生まれも在もヒューストンのアメリカ人に勧められ、私の通うカレッジからさらに30分ほど北上した農村地帯で毎年この時期に開催されるという「Texas Renaissance Festival」に、行ってきました。内外からも人がやってくるという1974年から続くお祭りらしいのですが、「ルネッサンス」と言えば、私の中ではまずは「イタリア」が思い浮かぶわけです。なぜにテキサスの片田舎で?どんなフェスティバル?誰が何をするの?という疑問を抱えたまま、お昼前に出発してみました。


[,right]テキサスも秋の訪れ、今日のように暖かい日は半袖でも過ごせますが、時折、紅葉した樹木を見かけます。薄い青空が広がり、鼻歌交じりの気分で車を走らせました。道はひたすら一本道、ブルーベリー摘みをしたあの農場のすぐ近くです。あの時はすれ違う車も少なかったのですが、今回は渋滞こそしないものの車がずーっと先まで連なって走ります。この交通量、尋常でない。皆フェスティバルに向かうとすれば、会場はどうなてしまうのやら。目的地に着くと、係りの人が駐車場に誘導していきます。33回を数えるお祭りなので、誘導方法も非常にスムーズ。私たちは「10」番の駐車場に停めましたが、そのブロックごとに100台以上の車が収まるわけです。うーむ、すごい規模だ。車を降りた私たちが回りを見渡すと、薄絹を斜めにかけてサンダル履きのギリシア人グループや、背中に天使の羽をつけた親子やら、思わず後ずさりしてしまうような装束の人が車から降りてきてぞろぞろと入口に向かいます。もしかして、場違いのところにきてしまった?

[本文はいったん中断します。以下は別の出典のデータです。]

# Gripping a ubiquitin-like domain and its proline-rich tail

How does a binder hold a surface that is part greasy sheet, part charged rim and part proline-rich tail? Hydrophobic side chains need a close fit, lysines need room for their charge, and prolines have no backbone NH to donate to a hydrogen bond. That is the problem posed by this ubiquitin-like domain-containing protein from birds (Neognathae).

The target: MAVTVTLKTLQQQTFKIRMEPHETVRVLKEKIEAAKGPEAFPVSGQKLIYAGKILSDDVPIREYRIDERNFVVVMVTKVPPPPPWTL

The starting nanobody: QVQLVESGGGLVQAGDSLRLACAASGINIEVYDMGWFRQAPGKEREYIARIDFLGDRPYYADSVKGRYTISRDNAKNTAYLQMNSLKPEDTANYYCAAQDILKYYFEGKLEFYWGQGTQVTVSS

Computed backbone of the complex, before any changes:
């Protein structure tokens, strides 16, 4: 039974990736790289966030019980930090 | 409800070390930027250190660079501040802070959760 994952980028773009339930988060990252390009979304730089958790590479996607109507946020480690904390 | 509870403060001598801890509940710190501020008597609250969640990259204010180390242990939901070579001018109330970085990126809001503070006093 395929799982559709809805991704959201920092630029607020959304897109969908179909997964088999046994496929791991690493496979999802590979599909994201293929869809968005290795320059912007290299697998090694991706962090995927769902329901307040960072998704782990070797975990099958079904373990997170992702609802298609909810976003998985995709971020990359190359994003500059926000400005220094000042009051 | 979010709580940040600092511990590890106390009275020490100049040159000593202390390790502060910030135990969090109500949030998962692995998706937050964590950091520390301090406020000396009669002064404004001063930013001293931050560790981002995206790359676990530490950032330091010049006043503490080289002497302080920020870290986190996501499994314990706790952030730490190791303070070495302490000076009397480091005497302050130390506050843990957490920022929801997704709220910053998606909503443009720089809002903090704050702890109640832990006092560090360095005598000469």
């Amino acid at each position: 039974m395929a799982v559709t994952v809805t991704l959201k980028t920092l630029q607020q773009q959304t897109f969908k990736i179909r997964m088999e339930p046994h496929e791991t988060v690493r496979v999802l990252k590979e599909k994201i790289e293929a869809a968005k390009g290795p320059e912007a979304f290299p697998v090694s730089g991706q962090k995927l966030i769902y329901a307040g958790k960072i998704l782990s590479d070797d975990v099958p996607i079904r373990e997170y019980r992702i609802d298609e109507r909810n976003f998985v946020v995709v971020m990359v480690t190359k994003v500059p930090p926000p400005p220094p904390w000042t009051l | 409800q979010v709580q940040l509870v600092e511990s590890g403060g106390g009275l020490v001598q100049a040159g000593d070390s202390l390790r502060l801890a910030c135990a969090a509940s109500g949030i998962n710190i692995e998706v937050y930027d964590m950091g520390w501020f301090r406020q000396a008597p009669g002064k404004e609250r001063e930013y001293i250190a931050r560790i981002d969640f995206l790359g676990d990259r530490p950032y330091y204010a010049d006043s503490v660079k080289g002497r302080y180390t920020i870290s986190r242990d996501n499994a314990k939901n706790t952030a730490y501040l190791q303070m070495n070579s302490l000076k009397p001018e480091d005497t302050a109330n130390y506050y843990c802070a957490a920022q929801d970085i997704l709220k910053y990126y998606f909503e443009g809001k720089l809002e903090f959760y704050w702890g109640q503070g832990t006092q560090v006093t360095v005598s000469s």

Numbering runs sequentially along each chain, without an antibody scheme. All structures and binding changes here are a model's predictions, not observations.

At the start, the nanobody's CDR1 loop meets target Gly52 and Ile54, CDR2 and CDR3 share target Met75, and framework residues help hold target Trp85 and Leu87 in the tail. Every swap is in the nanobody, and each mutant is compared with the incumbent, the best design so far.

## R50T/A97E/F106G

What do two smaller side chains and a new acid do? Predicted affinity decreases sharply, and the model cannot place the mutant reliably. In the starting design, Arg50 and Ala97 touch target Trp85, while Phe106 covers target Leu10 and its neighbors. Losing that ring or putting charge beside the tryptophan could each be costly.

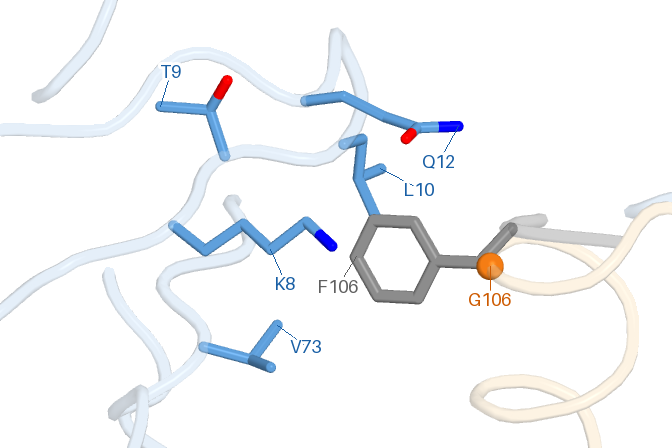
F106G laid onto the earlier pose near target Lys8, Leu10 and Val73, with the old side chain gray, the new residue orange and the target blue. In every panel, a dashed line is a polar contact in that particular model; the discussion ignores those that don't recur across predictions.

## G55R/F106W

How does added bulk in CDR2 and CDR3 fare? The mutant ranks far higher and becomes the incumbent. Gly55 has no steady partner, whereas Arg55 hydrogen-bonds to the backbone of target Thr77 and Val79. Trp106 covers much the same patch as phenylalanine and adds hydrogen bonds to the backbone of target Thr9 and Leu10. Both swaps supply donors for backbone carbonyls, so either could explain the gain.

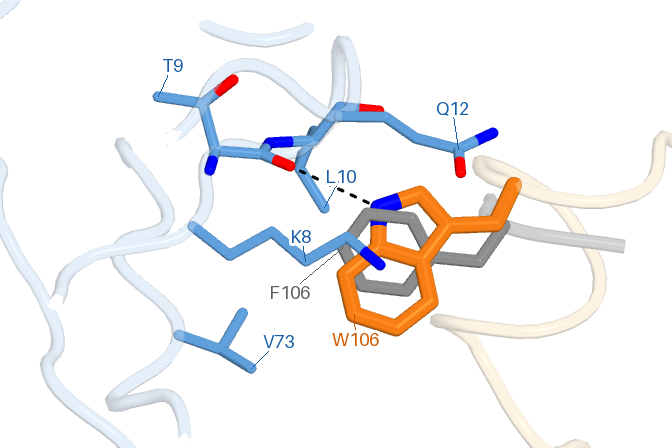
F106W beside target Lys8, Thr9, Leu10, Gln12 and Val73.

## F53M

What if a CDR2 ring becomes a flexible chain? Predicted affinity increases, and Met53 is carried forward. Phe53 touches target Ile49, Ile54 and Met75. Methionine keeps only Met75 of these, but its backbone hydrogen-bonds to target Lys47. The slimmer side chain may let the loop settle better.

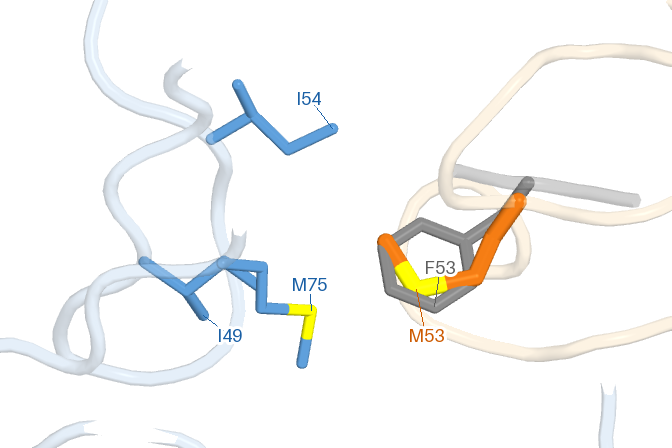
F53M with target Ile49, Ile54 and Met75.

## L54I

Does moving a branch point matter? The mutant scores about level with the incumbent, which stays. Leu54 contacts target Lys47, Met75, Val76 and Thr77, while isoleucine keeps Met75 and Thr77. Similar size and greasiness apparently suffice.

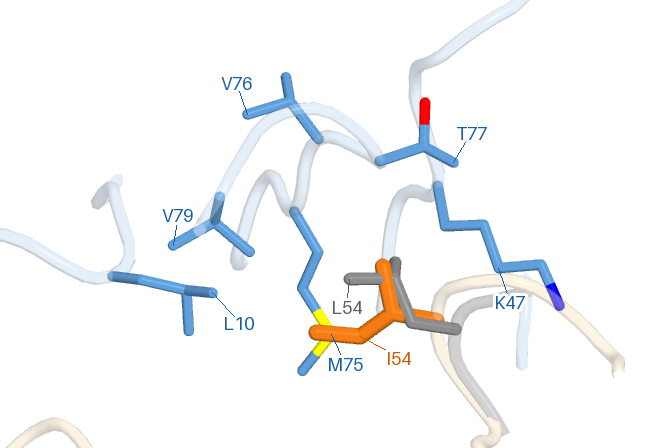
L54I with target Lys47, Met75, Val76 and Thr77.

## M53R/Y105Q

2000円ほどの入場券を買って会場に入ると、先ほどのコスチュームはまだまだ序の口でした。ペチコートまで入ったシェイクスピア調のドレスに身を包む夫人と紳士や、おへそ丸出しのセクシーな中近東系ファッション、剣や帷子も携えた完璧な十字軍ファッション、弓矢を背負ったウィリアム・テルたち、ローマ軍、バグパイプを担いだスコットランドのキルト姿、汚れた白っぽいレオタード&裸足でよろけながらパントマイムしている女性、妖精の集団、近寄るのが怖いボヘミアン・ファッションの一群などなど、あんぐり口を開けてしまうような人々がウジャウジャ。「何じゃこりゃ」状態です。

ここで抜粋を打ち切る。